“Manuel: préstame tu
caballito de palo para ir al otro lado de este lado.
La realidad es más real
en blanco y negro”.
Octavio Paz, Cara al tiempo

El ojo inventa a Roma y Roma
inventa un ojo para encontrarse.
Hablamos de fotos, esa
posibilidad humana de “hacer ser” algo a través de la imagen que perdura. Como
la ciudad de Roma, una fotografía no es más que una lucha contra el tiempo y
sus estragos.
En el sentido común está
instalada la idea de que la fotografía es un instrumento de documentación y que
su fin es una reduplicación de la realidad. Esto es así solo dentro de ciertos
y reducidos límites. La foto documental se cancela a sí misma como foto. Es un
instrumento para un expediente o un sucedáneo de la memoria.
La fotografía, en cambio, alcanza
estatus artístico, cuando se vuelve sobre sí misma y abandona toda mediación
externa. Es la imagen como fin en sí. No sirve para nada. O mejor dicho, solo se
sirve a sí misma.
Una fotografía hecha para ser
ella misma es una construcción autónoma de sentido. Es la instalación de un
mundo más verdadero que el de la “simple vista”. No es una mera reproducción. Es
genuina producción, creación, com-posición. O, más precisamente, un “poner la
vista en obra”, com-poner con la vista. Por eso Roma es más Roma en las fotos
de Mario que en cualquier recorrido por la ciudad.

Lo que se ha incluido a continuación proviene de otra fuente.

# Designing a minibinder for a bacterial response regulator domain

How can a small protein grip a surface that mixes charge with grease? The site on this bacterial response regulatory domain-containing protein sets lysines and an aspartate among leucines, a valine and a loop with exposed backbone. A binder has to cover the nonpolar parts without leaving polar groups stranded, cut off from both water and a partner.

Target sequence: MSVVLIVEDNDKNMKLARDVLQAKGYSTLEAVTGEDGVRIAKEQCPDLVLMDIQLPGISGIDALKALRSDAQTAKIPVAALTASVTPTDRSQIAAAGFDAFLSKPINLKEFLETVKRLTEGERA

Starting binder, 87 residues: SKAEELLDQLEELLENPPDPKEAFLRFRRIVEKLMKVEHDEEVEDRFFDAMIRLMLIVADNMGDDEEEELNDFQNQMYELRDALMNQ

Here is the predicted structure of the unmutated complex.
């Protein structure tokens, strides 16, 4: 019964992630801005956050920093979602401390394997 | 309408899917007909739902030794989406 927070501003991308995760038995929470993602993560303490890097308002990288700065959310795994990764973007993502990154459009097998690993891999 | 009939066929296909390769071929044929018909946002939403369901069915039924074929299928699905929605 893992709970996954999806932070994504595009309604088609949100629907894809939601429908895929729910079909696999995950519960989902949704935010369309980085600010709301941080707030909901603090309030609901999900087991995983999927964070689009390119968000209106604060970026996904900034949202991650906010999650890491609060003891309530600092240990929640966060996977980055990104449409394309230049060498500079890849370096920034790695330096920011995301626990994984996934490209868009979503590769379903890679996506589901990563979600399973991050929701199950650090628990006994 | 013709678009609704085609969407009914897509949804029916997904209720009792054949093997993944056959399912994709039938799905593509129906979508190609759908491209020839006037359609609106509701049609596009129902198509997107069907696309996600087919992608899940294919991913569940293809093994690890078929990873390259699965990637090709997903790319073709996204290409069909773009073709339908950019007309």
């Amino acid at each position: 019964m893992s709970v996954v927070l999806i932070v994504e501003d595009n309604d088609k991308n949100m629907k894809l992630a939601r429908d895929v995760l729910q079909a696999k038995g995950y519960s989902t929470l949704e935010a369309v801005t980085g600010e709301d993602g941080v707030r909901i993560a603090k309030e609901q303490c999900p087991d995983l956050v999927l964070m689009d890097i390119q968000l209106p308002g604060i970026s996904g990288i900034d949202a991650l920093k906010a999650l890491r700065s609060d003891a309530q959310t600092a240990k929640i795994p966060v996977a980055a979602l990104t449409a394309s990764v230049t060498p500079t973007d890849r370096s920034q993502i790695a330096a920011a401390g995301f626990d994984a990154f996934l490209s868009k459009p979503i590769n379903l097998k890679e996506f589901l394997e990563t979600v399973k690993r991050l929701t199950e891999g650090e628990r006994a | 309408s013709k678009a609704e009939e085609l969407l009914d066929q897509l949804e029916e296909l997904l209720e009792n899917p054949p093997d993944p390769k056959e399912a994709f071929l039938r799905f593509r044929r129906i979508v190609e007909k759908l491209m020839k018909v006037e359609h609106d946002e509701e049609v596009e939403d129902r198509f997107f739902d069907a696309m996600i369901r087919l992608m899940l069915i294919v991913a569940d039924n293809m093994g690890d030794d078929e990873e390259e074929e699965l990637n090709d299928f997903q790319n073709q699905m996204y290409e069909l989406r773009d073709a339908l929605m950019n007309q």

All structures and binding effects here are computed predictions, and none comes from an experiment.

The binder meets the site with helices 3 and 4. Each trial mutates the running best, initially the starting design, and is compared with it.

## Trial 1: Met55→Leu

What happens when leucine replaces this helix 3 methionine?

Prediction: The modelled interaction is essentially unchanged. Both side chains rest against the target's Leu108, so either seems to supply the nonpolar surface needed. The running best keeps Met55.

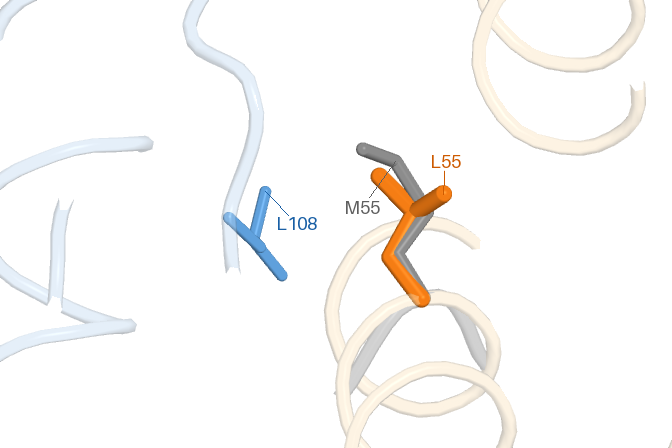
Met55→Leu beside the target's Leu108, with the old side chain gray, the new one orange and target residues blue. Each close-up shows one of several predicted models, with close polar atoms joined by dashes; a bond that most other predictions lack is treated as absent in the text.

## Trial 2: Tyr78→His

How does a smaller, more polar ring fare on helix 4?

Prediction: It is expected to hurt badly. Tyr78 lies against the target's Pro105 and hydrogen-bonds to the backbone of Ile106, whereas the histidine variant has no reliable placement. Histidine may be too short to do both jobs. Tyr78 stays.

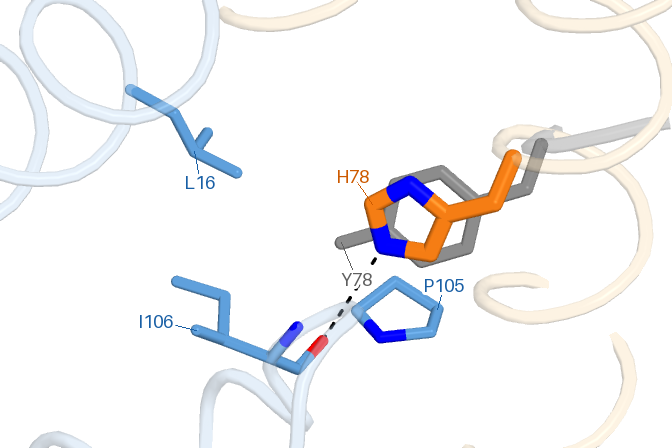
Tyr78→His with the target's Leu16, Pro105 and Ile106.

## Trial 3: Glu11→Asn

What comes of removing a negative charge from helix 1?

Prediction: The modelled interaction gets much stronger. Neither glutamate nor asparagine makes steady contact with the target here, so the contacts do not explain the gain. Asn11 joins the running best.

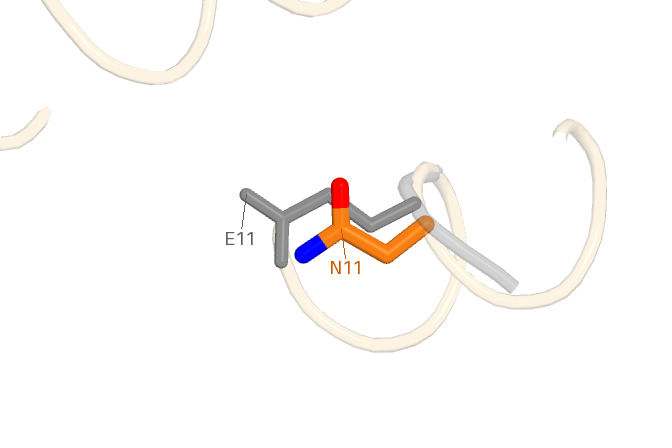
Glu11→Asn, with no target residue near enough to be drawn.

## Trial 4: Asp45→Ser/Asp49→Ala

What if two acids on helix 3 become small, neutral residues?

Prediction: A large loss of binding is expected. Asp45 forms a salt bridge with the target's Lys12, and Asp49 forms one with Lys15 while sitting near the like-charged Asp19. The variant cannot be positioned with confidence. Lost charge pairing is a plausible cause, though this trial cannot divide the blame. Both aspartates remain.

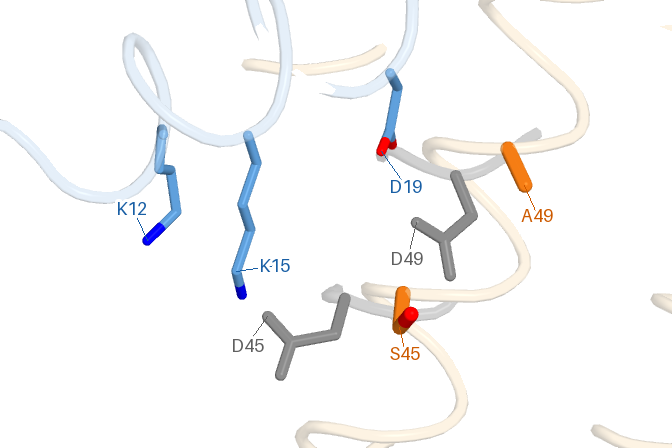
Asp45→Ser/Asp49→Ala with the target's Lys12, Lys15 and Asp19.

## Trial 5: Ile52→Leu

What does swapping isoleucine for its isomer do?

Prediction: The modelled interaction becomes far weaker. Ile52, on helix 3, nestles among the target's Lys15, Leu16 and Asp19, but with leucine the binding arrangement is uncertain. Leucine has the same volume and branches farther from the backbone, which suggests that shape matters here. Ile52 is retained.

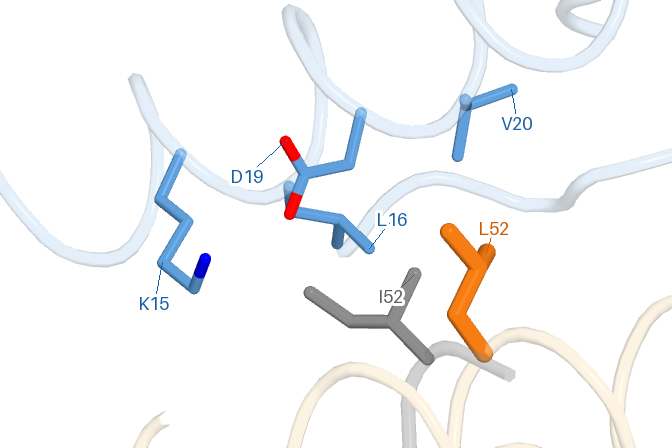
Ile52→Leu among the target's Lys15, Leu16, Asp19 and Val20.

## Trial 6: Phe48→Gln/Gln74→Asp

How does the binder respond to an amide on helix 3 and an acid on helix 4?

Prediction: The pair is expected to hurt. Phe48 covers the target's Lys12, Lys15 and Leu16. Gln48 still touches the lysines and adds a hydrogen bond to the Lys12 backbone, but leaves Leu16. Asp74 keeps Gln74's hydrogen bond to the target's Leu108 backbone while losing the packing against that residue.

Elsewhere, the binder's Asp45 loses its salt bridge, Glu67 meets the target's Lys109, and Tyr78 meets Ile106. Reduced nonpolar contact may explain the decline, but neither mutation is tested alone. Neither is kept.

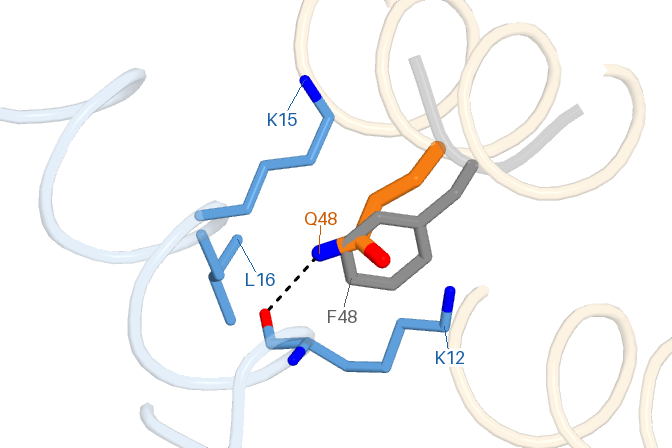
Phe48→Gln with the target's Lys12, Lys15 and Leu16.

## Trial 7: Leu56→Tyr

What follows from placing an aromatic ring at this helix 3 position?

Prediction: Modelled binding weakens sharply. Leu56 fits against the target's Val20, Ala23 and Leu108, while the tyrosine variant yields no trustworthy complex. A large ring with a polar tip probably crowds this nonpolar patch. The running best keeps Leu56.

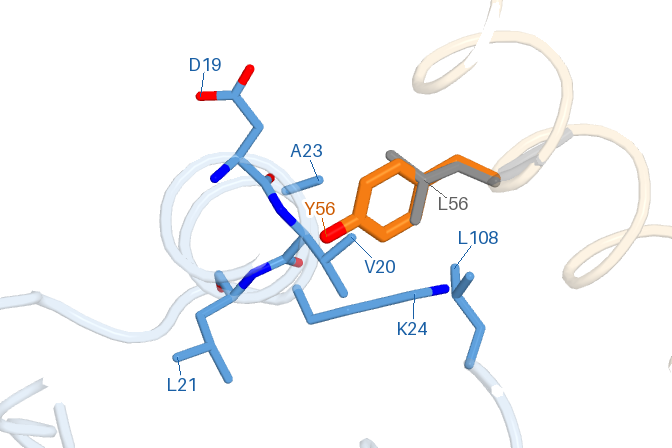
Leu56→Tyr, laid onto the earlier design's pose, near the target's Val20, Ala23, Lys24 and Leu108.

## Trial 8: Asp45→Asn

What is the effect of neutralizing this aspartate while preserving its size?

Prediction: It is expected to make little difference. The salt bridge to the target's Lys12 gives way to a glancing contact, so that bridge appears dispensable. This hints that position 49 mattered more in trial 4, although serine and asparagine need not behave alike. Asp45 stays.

Los objetos, los paisajes, los rostros
y los edificios se vuelven "texturas", inmovilidades del tiempo, segmentaciones
del espacio, urdimbres de sentido. Bicicletas y motonetas, edificios históricos y modernos, cuerpos
en movimiento, humanidad en los márgenes, plazas, fuentes, monumentos; todo se
vuelve un parpadeo de la ciudad milenaria. El tiempo sedimenta y se precipita
en el instante de la fijación del sentido.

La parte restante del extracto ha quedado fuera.